[MATERIAL FOR THIS EXERCISE]

======

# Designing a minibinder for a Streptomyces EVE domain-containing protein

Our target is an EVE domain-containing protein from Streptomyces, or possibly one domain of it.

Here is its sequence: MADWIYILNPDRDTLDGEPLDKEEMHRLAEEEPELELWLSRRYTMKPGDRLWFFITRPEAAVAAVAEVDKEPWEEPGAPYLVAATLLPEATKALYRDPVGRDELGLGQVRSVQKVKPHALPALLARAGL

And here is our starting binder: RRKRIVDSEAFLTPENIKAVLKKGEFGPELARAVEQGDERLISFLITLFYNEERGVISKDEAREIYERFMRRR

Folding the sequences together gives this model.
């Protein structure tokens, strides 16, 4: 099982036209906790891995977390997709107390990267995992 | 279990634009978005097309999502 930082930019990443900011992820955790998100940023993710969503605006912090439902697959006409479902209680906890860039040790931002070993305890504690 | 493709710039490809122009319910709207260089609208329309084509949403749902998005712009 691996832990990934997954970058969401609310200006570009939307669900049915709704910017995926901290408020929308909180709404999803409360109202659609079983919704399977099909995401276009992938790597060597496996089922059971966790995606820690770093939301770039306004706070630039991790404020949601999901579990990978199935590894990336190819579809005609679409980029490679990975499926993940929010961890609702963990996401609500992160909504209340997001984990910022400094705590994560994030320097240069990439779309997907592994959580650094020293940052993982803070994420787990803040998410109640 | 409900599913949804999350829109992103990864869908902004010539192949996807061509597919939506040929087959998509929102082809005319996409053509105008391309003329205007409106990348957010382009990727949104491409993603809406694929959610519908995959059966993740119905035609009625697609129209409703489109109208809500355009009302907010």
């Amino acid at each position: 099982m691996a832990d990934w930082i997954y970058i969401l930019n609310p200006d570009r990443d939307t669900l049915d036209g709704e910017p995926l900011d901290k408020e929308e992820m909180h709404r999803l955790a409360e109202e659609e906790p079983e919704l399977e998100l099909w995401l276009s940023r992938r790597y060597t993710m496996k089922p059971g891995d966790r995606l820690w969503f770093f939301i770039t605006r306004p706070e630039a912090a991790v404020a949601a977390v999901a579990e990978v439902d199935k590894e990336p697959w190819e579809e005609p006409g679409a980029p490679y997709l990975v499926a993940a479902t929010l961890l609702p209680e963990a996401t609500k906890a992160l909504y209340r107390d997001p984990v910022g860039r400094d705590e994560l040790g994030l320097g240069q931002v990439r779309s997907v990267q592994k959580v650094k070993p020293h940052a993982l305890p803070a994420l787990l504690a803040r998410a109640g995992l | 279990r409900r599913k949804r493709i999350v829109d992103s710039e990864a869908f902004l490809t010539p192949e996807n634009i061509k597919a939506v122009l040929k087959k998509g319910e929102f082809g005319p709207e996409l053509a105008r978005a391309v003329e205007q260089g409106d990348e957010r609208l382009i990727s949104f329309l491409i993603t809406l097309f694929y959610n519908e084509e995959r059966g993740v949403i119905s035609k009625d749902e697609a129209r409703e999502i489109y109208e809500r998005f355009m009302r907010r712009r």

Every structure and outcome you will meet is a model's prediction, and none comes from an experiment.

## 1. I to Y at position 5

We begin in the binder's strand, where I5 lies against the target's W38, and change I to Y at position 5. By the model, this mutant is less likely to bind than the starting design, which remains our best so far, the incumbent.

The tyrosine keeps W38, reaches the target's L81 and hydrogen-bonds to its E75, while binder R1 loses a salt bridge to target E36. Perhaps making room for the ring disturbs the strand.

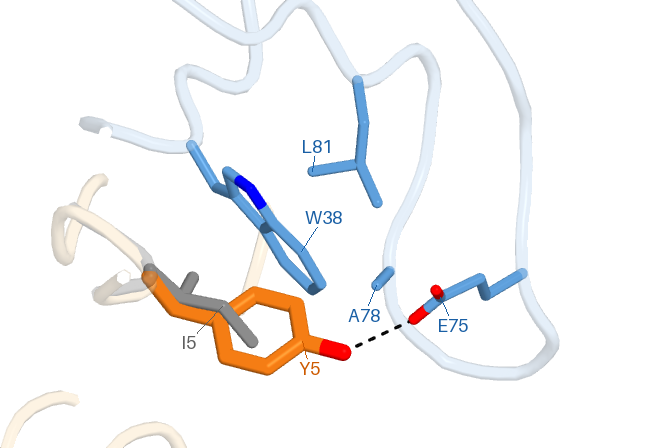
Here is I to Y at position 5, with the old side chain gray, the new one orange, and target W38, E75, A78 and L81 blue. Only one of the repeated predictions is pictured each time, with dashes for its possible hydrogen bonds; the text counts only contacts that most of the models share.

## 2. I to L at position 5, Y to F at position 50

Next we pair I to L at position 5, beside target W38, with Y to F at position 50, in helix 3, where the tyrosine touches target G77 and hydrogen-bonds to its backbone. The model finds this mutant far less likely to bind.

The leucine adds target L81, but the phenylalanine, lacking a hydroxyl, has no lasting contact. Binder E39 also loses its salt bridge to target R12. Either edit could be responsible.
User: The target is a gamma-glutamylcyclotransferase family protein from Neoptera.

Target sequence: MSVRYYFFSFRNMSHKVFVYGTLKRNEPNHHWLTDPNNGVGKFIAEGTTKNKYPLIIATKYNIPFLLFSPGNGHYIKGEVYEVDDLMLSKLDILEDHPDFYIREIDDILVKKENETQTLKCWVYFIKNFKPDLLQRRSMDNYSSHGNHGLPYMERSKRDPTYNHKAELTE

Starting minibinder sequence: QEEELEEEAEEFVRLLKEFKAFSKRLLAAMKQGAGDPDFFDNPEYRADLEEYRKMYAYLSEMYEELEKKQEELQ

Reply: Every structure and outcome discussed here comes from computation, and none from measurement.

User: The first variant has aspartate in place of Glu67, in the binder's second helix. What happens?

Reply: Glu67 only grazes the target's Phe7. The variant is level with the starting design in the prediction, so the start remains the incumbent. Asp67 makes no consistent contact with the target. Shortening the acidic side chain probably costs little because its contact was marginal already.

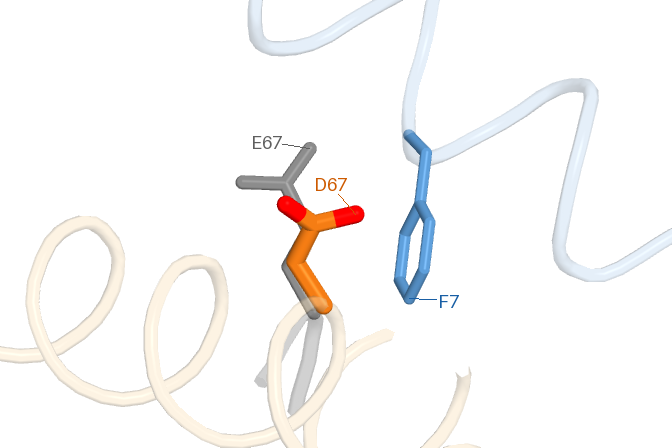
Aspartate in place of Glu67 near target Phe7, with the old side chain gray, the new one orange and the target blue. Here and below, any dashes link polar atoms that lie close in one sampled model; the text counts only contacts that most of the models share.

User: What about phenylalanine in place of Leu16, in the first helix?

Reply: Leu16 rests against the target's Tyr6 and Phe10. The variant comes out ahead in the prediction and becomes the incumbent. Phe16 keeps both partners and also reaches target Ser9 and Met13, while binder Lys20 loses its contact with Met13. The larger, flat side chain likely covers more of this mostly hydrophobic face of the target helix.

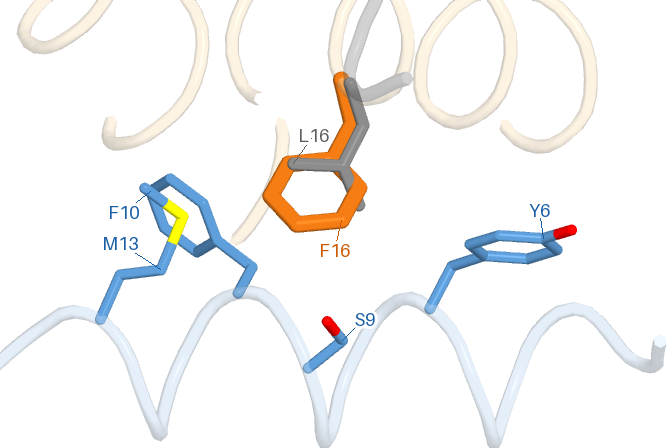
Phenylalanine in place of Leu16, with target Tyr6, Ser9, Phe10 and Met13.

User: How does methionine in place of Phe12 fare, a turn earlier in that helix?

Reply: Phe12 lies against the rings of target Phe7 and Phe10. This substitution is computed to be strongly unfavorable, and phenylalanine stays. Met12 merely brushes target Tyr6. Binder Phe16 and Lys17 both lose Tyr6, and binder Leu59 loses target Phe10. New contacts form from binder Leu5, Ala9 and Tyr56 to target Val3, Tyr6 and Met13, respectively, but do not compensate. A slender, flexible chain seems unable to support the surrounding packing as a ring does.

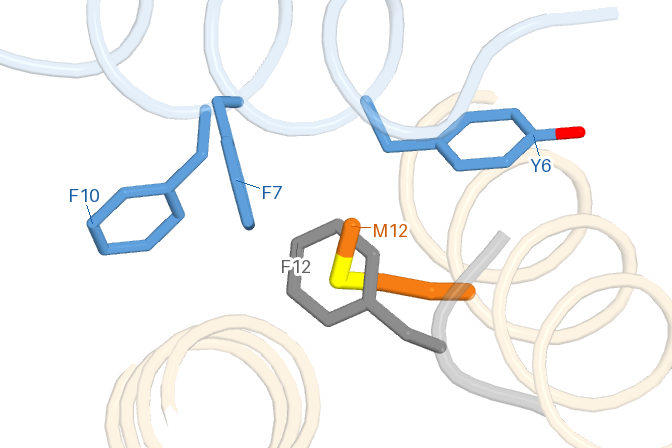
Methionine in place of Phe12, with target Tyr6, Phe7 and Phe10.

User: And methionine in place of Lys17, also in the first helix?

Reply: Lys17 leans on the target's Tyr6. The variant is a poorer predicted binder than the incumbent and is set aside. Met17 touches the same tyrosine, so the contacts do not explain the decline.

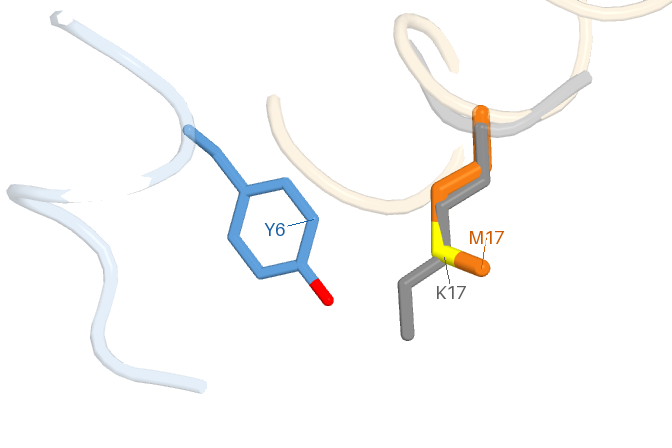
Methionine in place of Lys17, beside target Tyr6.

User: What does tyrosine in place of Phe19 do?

======

[WORK REQUIRED] Write out exactly the lines above between the line with "User: The first" and the line with "Reply: Glu67 only", inclusive, and nothing beyond them.

[PROBLEM SOLUTION]
User: The first variant has aspartate in place of Glu67, in the binder's second helix. What happens?

Reply: Glu67 only grazes the target's Phe7. The variant is level with the starting design in the prediction, so the start remains the incumbent. Asp67 makes no consistent contact with the target. Shortening the acidic side chain probably costs little because its contact was marginal already.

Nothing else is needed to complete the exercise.